А сын-то ведь думал, что мать освобождается 25 июня, она все просила его не ссориться с родней, потерпеть немного. Она с ужасом думала о том, как он воспримет ее письмо, где она ему сообщила, что встреча откладывается на неопределенное время. Но сын письма не получил, цензура не пропустила сообщение о том, что человек кончил срок, а его оставили «впредь до особого распоряжения».
А Надя ждала ответа и не получила. Вдруг зимой 1942 года пришло ей письмо от неизвестного человека, который подобрал Борю на полустанке, где-то около Иркутска, с воспалением легких, взял к себе и выходил. Он упрекал Надю, что она, освободившись, забыла сына, что она дурная мать, наверное, вышла замуж и живет себе поживает, в то время как ее четырнадцати летний мальчик, проехав «зайцем» из-под Рязани до Иркутска, погибает от голода.
Мы уже знали, что идет война, что многие письма не пропускают. Надя побежала к начальнику лагеря, написала заявление прокурору, чтобы сообщили сыну и этому человеку, что, отбыв срок, она все еще находится в заключении. Но ее просьбу не выполнили.
Так она и не узнала, что с сыном и где он, а сын беспризорничал, попал в банду и потом, уже в 1947 году, объявился в Колымском лагере уголовников со сроком в пять лет.
После Нади подошел срок освобождения еще нескольким женщинам, но всех с тяжелыми политическими статьями оставляли впредь до особого распоряжения. Образовалась целая плеяда «пересидчиков». Правда, на миру и смерть красна, другие, будучи как-то подготовленными, воспринимали это не так трагически, как Надя, но все же было несколько случаев самоубийств: люди не выдерживали мысли о том, что «воля», которой ждали, считая недели и дни, отодвигается на неопределенное время.
В лагере становилось все тяжелее и тяжелее. Мучительный непрерывный голод, свирепая дисциплина, всеобщее уныние. В этой обстановке 27 апреля 1944 года подходил для меня срок освобождения. Если верить письмам моих родных, то Верховный суд переменил статью 58-8 (террор) на 58–12 (недонесение). Это была самая легкая из политических статей, и с ней освобождали в срок. Но ведь мне в течение четырех лет не сообщили официально о перемене статьи, и я не знала, было ли такое постановление в действительности, или мать обманули и все осталось по-прежнему. Я истосковалась. Зима 1943—44 года была самой для меня тяжелой. Мне кажется, я немного помешалась, никак не могла переключиться на что-нибудь другое, все время гадала, освободят или нет. Шла с работы — гадала: если дойду до барака к пяти часам — освободят, если позже — нет. Если вон до той сосны 100 шагов — освободят, если больше — нет…

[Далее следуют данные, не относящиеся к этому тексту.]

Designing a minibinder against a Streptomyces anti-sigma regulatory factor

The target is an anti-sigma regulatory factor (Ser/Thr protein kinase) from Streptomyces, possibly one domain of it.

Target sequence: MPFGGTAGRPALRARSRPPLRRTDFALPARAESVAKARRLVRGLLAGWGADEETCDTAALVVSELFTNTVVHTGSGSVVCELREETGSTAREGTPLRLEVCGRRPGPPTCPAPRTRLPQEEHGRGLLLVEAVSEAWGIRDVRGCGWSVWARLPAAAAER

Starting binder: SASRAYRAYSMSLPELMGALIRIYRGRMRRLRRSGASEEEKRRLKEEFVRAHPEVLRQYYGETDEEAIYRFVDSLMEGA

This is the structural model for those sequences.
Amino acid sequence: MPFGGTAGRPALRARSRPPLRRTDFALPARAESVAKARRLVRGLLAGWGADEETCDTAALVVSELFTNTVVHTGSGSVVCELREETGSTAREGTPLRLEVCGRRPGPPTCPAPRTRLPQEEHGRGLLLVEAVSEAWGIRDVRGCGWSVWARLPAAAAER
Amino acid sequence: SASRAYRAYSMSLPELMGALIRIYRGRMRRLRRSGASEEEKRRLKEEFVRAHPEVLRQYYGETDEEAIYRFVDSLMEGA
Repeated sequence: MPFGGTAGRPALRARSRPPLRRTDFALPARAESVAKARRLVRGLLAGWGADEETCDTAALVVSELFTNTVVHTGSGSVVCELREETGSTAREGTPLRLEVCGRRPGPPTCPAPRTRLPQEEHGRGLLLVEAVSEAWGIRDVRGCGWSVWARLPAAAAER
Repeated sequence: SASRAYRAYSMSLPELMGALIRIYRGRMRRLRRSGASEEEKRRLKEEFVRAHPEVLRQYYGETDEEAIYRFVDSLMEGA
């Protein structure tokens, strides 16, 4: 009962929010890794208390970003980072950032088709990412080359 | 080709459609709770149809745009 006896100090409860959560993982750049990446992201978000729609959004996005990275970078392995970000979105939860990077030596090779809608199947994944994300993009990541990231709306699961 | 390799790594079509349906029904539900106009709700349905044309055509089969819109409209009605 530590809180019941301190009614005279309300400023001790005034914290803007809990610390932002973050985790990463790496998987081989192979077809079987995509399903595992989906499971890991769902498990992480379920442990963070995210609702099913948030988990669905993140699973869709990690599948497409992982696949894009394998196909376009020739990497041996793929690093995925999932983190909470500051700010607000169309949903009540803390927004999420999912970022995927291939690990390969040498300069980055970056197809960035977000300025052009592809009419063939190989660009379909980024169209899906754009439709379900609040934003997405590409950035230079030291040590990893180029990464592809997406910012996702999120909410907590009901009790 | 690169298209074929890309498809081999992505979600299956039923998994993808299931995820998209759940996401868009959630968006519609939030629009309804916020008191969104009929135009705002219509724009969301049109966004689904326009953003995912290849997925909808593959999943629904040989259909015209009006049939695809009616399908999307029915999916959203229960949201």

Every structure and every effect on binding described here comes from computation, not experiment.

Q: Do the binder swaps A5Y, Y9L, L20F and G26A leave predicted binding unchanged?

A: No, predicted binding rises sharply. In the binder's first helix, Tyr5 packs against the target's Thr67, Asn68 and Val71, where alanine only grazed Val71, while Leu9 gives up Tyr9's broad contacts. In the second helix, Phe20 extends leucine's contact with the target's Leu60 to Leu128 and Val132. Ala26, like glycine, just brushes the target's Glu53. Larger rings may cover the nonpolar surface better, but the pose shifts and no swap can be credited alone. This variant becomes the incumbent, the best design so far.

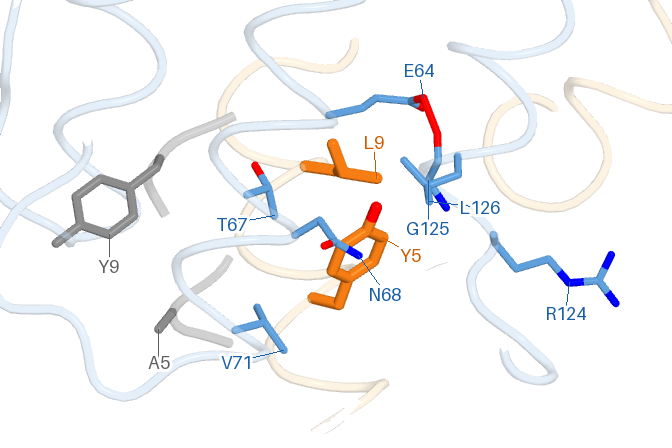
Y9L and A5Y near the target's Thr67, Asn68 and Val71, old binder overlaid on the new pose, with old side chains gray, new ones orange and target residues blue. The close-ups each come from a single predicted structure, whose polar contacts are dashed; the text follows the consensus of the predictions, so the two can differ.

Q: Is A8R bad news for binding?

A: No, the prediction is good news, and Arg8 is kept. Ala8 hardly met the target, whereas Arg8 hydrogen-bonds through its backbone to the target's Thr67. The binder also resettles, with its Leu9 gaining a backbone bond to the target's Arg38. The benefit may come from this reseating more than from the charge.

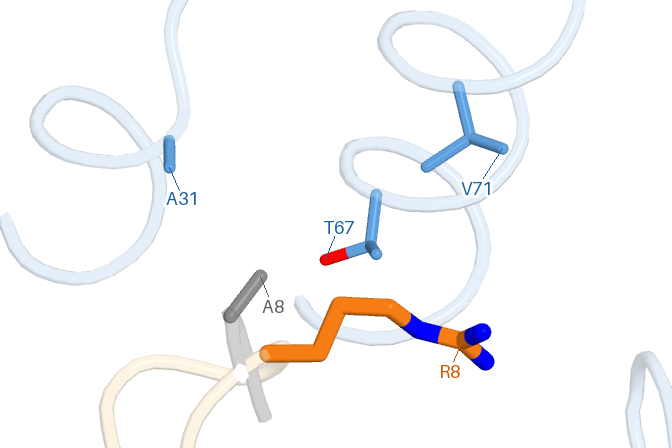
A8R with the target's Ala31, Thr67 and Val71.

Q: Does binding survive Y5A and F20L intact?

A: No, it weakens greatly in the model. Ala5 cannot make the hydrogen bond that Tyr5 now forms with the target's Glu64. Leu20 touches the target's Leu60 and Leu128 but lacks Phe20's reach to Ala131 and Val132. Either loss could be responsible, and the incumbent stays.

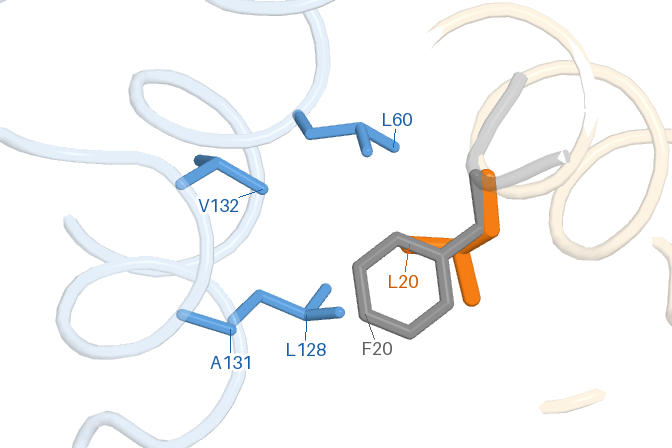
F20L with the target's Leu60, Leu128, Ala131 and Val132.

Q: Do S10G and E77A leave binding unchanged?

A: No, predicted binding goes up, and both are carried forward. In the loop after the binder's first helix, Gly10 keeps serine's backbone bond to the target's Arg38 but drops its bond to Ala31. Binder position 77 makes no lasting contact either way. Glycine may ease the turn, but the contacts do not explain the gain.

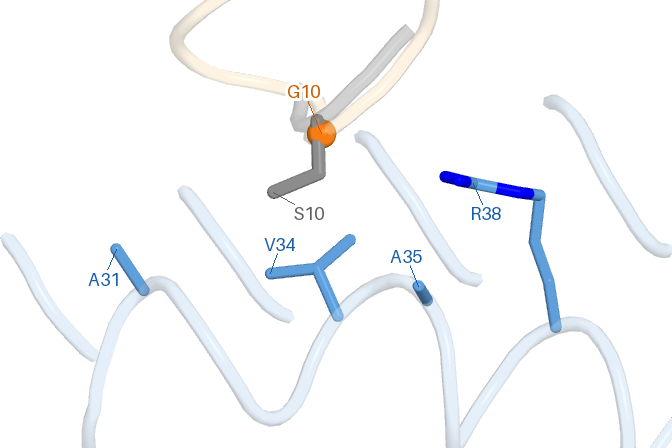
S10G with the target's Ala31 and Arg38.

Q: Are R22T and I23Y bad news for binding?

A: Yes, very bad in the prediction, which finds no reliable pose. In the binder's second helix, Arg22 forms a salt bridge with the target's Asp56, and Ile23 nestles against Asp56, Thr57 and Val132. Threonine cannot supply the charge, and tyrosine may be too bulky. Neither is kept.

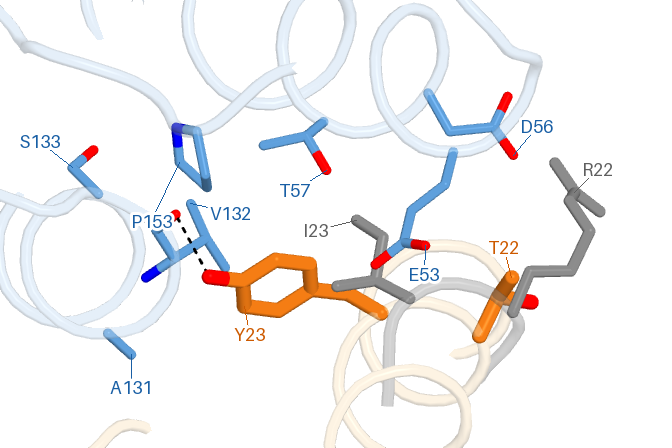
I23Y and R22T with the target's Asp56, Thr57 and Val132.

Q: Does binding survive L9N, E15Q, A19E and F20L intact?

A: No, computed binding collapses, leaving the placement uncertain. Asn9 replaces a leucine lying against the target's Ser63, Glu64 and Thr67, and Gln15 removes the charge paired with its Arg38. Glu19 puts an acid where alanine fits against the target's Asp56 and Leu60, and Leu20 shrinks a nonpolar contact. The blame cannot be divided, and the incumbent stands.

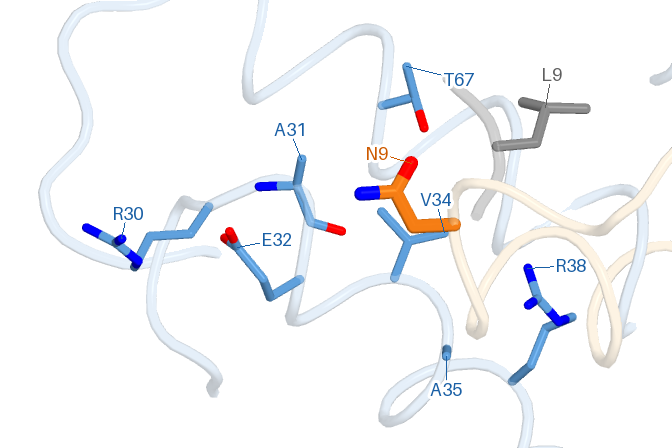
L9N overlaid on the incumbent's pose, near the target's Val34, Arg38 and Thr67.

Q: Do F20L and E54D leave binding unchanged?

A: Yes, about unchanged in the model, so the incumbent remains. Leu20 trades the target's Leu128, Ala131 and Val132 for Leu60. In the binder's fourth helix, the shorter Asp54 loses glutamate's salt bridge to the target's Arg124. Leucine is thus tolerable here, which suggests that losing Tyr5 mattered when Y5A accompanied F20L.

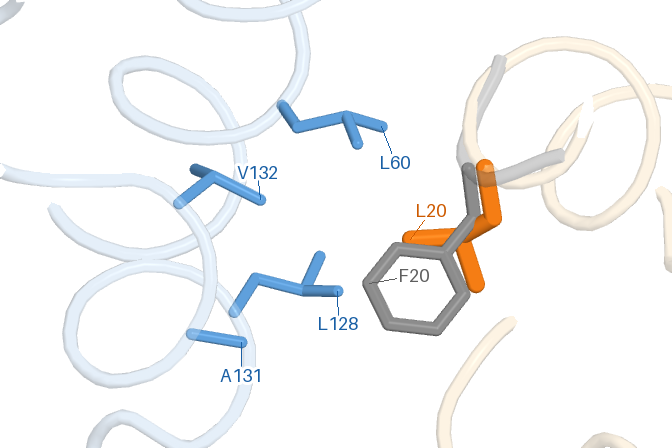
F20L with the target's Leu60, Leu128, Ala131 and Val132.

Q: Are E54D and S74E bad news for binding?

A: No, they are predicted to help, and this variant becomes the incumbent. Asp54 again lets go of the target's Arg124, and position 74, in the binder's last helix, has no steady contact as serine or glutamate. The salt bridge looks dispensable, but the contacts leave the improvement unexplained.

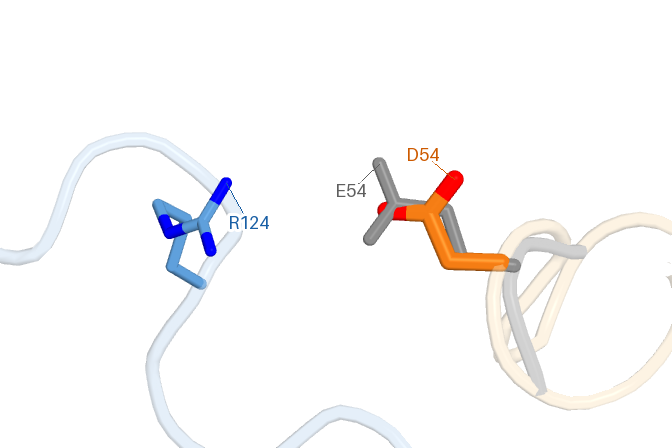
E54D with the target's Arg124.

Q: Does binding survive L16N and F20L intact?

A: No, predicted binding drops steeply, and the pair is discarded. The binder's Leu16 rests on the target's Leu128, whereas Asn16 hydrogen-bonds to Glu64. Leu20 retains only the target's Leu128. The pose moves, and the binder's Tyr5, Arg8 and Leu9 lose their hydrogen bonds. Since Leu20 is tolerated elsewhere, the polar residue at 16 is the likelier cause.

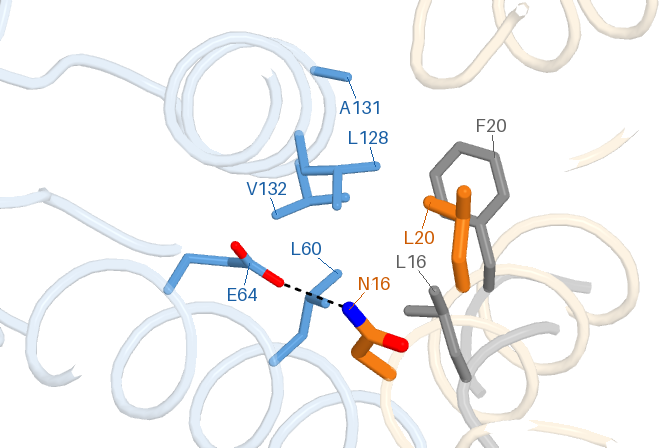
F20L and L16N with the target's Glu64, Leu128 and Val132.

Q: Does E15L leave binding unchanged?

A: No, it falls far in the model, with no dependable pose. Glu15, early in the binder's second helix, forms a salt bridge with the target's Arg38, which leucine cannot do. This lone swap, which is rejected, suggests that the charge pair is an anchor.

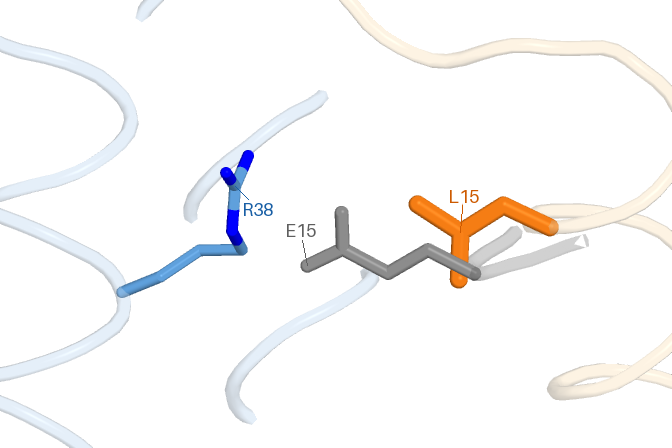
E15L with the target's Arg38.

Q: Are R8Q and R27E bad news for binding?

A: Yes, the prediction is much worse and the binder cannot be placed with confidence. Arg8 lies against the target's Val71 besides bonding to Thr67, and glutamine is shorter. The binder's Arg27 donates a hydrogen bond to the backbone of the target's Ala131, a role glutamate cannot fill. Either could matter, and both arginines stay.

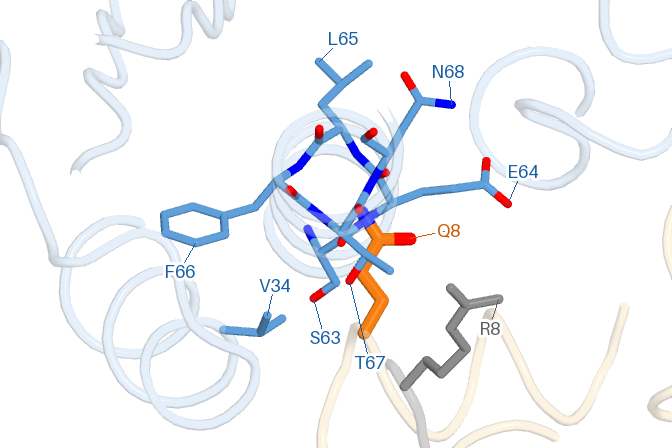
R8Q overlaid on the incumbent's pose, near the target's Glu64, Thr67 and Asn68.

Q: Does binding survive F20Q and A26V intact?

Наконец первого апреля 1944 года меня вызвали и сообщили, что 6 августа 1940 года мне переменили статью на 58–12 (недоносительство).
«Воля» стала реальностью.
Последние недели я жила как в тумане, стала чужда лагерным интересам, боялась думать о воле и не знала, на что надеяться. Говорили, что к родным в Россию все равно не пустят.
Мечтала, что приду с работы в «свою» комнату, запру дверь (обязательно запру дверь), лягу на кровать и при настоящей электрической лампе буду читать книгу из библиотеки.
Мечтала, что буду есть досыта. Что в страшный колымский мороз не буду ходить на работу в лес, устроюсь где-нибудь в конторе, в тепле. Мечтала, что не будет поверок, ругани, мата, не буду жить вместе с проститутками и воровками, мечтала, что летом в воскресенье пойду гулять на целый день, буду идти по дороге сколько захочу, и никто мне этого не запретит, не заорет: «Приставить ногу! Шаг вправо, шаг влево — стреляю!» А о большем не мечтала, боялась разочарований.
Меня освободили день в день 27 апреля. Из всей нашей партии освободилась я одна. Остальные пересиживали до 1947 года. Хлопоты моей матери сохранили мне три года жизни.
Все считали, что я счастливица. А я все время плакала. Я не знала, как буду жить одна, без родных, без товарищей, с которыми сблизилась в лагере.
Я сразу же подала заявление с просьбой разрешить мне выезд на материк, но получила ответ, что закрепляюсь
Навсегда… Сколько раз я подписывала это «Навсегда»!
Эта вечность оказалась ограниченной двенадцатью годами, до XX съезда, но как долго тянулись эти двенадцать лет!
Несмотря на категорический отказ, который я получила сразу после освобождения на мою просьбу о выезде на материк, все же благодаря хлопотам моих родных через два года, 31 июня 1946 года, мне разрешили уехать с Колымы с заездом в Москву на две недели.
Я ждала посадки на пароход «Дальстрой», который должен был увезти меня в большую жизнь после семи колымских лет.